Brazil has finalised a new regulatory framework that places stablecoin transactions and specific crypto wallet transfers within the scope of foreign exchange laws.
The Banco Central do Brasil (BCB) published Resolutions 519, 520, and 521 on Monday, outlining how virtual asset service providers will operate under a model similar to licensed financial institutions.
The rules establish a new legal category known as Sociedades Prestadoras de Serviços de Ativos Virtuais (SPSAVs).
These licensed firms will now face mandatory procedures for consumer protection, transaction transparency, and anti-money laundering controls.
All major entities involved in brokering, custodianship, and crypto intermediation must comply.
Implementation is phased. The rules take full effect on 2 February 2026, while mandatory reporting for capital markets and cross-border activities begins on 4 May 2026.
Stablecoins treated as foreign currency
Under Resolution 521, the BCB redefined how stablecoins operate within Brazil’s financial system. Purchases, sales, and exchanges of fiat-pegged virtual assets now qualify as foreign exchange operations.
This reclassification applies to both domestic and international transactions, including payments made using stablecoins.
Such operations will only be allowed through institutions licensed to conduct foreign exchange or those registered as SPSAVs.
Any transaction involving an unlicensed foreign counterparty will be limited to $100,000 per transfer.
These limits are designed to prevent circumvention of formal financial channels while maintaining oversight of substantial flows.
The move allows Brazil to account for stablecoin-related financial movements within its official balance-of-payments data.
These transactions were previously unrecorded in the traditional financial framework, presenting blind spots in economic data and policy planning.
Self-custody wallets brought under compliance scope
Transfers involving self-custodied wallets will also be monitored under the new system, provided they are facilitated by licensed service providers.
In such cases, the intermediary will be responsible for identifying the wallet’s owner and verifying both the origin and destination of the assets.
This applies whether or not the transaction crosses international borders.
Although the regulation does not ban self-custody, it imposes rigorous documentation requirements on interactions between personal wallets and the regulated financial ecosystem.
This adjustment addresses long-standing gaps in compliance and AML enforcement that arose from the decentralised structure of crypto networks.

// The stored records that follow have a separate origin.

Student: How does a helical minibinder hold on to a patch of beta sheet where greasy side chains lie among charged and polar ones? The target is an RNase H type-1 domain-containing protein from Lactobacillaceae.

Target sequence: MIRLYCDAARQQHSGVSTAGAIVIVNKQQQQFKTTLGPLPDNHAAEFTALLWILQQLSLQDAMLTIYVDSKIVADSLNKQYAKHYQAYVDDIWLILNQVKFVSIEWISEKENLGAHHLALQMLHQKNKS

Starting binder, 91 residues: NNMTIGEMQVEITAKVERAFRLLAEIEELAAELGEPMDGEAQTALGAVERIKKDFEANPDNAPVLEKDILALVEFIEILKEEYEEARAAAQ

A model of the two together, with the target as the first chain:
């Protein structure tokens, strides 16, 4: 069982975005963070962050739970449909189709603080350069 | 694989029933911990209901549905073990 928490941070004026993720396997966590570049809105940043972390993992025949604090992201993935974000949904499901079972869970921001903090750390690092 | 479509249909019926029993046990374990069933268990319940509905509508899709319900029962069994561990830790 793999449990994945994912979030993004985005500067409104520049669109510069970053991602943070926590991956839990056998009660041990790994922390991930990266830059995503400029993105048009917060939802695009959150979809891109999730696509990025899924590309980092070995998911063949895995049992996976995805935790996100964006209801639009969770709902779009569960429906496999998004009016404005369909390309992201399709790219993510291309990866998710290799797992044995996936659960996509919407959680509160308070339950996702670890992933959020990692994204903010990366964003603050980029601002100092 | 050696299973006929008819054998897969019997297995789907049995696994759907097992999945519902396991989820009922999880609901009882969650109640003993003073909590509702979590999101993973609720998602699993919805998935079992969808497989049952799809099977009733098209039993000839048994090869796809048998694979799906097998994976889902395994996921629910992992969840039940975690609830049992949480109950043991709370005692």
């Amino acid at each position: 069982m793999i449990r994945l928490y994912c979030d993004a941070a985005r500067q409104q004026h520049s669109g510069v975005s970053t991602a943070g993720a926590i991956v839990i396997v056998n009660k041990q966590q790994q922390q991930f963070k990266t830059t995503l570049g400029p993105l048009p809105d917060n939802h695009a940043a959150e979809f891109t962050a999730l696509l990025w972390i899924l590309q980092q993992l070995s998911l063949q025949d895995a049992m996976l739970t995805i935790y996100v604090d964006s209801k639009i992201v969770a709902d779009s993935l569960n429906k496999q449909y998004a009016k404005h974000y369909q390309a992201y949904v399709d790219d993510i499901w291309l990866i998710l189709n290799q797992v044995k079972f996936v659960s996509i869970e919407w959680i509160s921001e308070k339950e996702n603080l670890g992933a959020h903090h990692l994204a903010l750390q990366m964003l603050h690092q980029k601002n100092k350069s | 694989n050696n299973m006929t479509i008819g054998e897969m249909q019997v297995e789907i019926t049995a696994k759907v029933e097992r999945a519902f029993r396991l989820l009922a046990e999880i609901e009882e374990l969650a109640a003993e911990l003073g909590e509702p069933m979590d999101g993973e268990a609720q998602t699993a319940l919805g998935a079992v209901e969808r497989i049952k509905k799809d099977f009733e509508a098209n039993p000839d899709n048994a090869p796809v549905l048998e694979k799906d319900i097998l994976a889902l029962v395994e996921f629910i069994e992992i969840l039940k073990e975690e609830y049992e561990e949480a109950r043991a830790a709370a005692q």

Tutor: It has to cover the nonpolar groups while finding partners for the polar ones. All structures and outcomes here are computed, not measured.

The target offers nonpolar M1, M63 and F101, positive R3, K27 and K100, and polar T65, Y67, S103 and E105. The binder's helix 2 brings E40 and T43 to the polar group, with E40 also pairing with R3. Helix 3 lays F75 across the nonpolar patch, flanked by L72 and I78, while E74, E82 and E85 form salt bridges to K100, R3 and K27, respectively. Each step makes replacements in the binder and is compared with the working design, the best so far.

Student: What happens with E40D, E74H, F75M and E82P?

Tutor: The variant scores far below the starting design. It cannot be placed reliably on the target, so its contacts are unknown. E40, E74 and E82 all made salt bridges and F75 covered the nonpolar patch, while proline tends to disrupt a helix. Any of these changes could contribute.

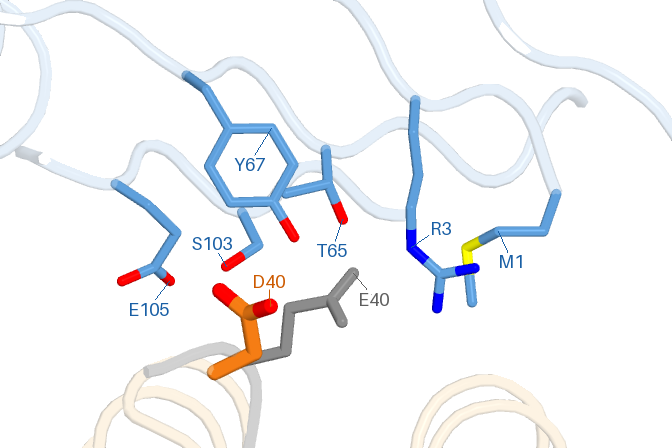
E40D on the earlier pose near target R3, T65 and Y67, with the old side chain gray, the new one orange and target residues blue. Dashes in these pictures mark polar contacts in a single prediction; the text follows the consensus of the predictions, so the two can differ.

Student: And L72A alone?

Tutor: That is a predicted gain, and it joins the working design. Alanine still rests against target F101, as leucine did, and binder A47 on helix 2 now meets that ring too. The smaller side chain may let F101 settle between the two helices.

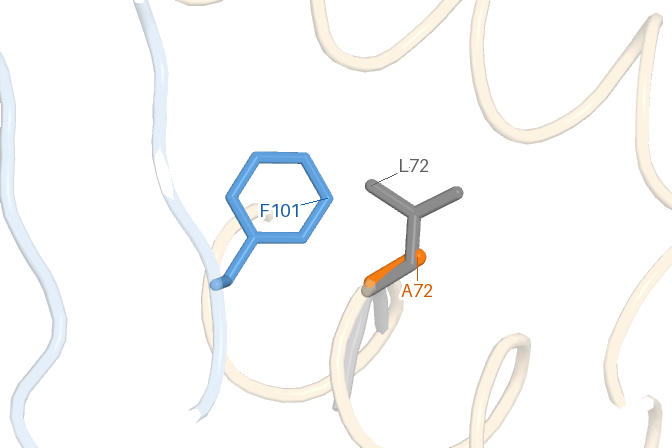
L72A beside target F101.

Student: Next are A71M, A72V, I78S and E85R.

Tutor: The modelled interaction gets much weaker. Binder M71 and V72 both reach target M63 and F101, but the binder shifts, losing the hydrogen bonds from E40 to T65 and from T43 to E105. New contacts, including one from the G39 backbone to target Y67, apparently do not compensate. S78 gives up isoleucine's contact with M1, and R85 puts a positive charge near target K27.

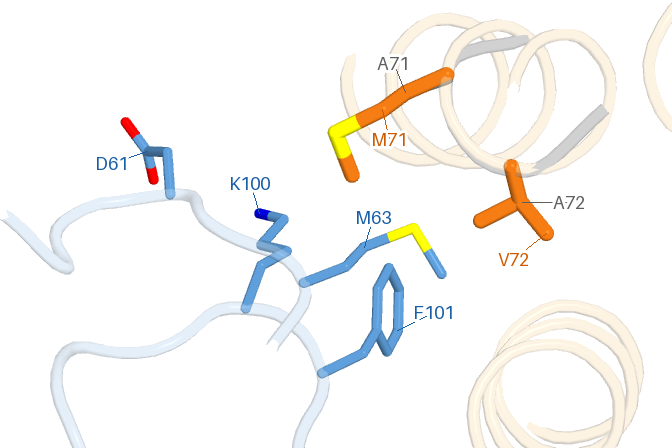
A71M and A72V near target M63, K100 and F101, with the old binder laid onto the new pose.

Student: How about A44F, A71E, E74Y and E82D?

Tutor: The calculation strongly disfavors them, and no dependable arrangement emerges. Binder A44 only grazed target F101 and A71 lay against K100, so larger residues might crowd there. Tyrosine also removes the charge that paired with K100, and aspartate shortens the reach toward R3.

By extending banking-grade controls to wallet activity, the BCB aims to create continuity in its approach to financial data integrity.

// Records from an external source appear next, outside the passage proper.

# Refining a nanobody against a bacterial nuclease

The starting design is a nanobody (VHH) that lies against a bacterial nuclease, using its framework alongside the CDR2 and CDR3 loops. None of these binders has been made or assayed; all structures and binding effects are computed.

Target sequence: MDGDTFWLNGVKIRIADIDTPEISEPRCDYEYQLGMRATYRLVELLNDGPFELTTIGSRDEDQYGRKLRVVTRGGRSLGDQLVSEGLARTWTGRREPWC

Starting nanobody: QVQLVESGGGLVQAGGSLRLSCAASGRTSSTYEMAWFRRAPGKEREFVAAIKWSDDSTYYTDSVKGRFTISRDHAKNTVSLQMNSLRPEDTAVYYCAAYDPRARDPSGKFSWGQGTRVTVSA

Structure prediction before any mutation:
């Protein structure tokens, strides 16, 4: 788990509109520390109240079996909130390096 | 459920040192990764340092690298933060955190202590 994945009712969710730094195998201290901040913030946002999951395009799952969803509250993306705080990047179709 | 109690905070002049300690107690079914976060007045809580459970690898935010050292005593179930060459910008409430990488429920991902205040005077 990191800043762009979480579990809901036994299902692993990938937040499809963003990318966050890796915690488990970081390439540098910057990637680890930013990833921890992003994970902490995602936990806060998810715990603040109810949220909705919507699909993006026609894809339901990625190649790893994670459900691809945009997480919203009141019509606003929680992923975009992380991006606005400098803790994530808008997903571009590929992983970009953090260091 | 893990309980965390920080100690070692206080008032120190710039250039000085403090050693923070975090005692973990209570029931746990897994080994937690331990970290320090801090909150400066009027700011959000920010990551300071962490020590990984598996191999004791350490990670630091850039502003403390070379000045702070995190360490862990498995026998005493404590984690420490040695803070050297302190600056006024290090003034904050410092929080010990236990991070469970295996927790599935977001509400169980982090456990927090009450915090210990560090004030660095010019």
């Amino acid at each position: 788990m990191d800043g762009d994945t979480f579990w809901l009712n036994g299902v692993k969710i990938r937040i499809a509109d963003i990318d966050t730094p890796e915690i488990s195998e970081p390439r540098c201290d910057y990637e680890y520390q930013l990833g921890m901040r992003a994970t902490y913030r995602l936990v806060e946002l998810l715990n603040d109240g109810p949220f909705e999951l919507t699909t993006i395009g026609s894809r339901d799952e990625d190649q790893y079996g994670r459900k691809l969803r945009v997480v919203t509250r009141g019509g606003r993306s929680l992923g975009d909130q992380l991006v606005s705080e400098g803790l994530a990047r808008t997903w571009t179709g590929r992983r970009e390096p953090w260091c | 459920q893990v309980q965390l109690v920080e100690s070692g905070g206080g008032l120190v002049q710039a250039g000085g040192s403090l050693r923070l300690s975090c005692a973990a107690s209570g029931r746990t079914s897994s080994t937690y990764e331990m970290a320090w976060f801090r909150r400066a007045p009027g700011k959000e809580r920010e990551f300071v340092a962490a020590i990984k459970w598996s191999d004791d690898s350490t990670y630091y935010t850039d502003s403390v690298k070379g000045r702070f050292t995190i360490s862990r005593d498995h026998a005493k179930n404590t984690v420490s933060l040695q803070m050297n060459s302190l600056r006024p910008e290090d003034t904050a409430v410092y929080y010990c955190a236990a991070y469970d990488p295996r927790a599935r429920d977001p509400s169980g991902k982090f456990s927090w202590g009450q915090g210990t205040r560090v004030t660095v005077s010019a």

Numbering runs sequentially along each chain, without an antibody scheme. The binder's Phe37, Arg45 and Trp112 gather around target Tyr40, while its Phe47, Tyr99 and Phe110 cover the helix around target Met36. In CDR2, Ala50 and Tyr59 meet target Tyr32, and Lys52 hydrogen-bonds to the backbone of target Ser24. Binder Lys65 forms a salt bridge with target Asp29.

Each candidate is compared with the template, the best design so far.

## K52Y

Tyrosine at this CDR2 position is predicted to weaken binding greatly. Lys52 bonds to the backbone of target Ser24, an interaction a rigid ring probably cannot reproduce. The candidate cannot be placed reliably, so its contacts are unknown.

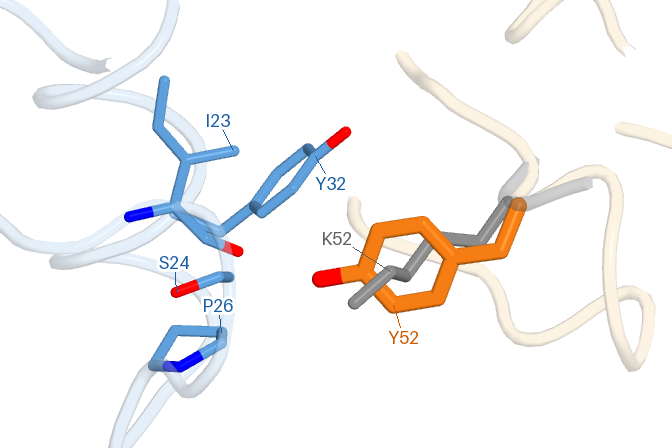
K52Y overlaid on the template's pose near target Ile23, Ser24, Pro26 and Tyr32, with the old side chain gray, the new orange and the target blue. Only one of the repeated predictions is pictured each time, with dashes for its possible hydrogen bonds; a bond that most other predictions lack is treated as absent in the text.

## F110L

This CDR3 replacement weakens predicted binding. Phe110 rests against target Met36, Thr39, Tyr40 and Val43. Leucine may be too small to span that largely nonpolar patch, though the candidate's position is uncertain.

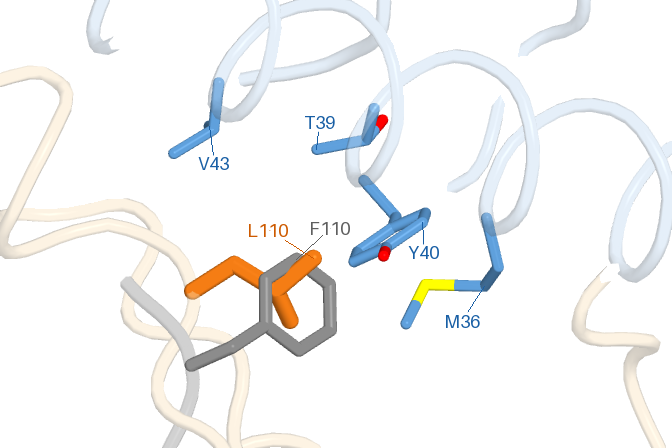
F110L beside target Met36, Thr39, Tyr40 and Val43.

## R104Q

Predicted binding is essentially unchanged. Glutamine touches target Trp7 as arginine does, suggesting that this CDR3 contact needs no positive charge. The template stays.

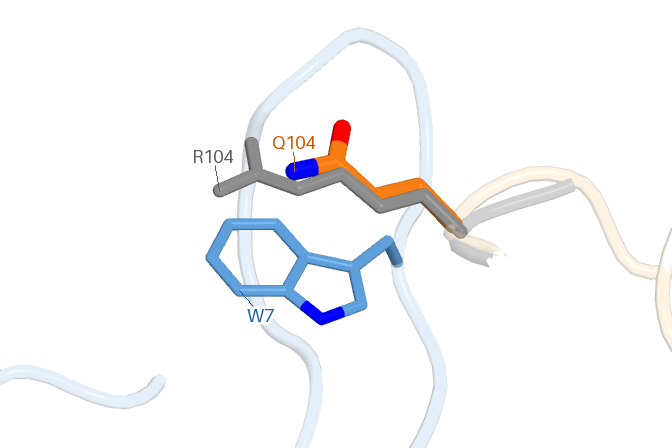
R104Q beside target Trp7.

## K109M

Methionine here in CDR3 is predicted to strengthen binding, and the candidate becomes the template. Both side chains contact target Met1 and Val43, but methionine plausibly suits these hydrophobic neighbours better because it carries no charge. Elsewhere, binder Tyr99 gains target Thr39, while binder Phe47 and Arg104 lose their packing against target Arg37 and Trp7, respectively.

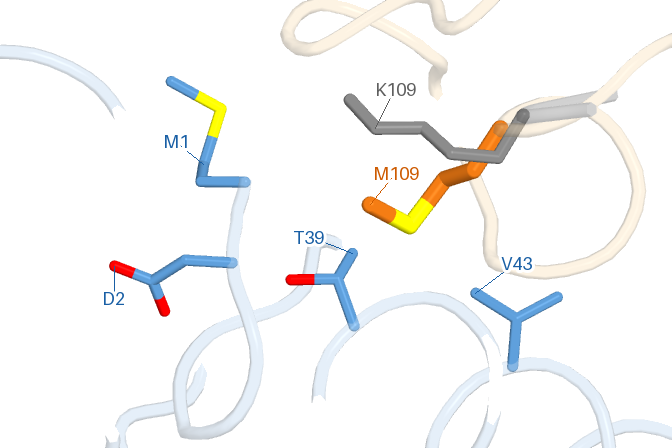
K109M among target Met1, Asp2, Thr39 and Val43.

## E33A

It also ensures that all transactions linked to a regulated intermediary are held to the same standard, irrespective of the custody model.
New burdens for smaller crypto firms
While the regulatory shift strengthens oversight, it could create additional strain on smaller crypto businesses.
Meeting the new legal obligations will require internal restructuring, technological upgrades, and more robust compliance teams.
These changes may disproportionately affect startups and local exchanges with limited access to capital or international compliance infrastructure.
Larger platforms and financial institutions are expected to adapt more easily, using existing legal departments and regulatory experience to meet the new demands.
As a result, the competitive environment within Brazil’s crypto space may shift, with consolidation favouring better-resourced operators.
The Brazilian crypto market is the second-largest in Latin America after Argentina.
This regulatory move signals a departure from experimental approaches and an integration of crypto into the formal structure of the financial system.
With a high percentage of crypto activity in Brazil involving stablecoins, the government has chosen to extend the legal perimeter to include digital assets traditionally seen as being outside regulated finance.
Closing the data gap in Brazil’s financial system
The BCB has framed the new rules as necessary to promote legal certainty and prevent regulatory loopholes.
By redefining stablecoin activity as a form of foreign exchange, the central bank gains visibility into financial transactions that were previously obscured.
The new framework does not eliminate the use of crypto assets, but subjects them to rules already applicable to fiat currency.
These include oversight mechanisms intended to reduce fraud, improve tax compliance, and align the treatment of crypto assets with Brazil’s financial reporting standards.
Though implementation is set for 2026, market participants are expected to begin adapting well in advance, anticipating the compliance demands of a financial system that now sees crypto as subject to the same rules as money.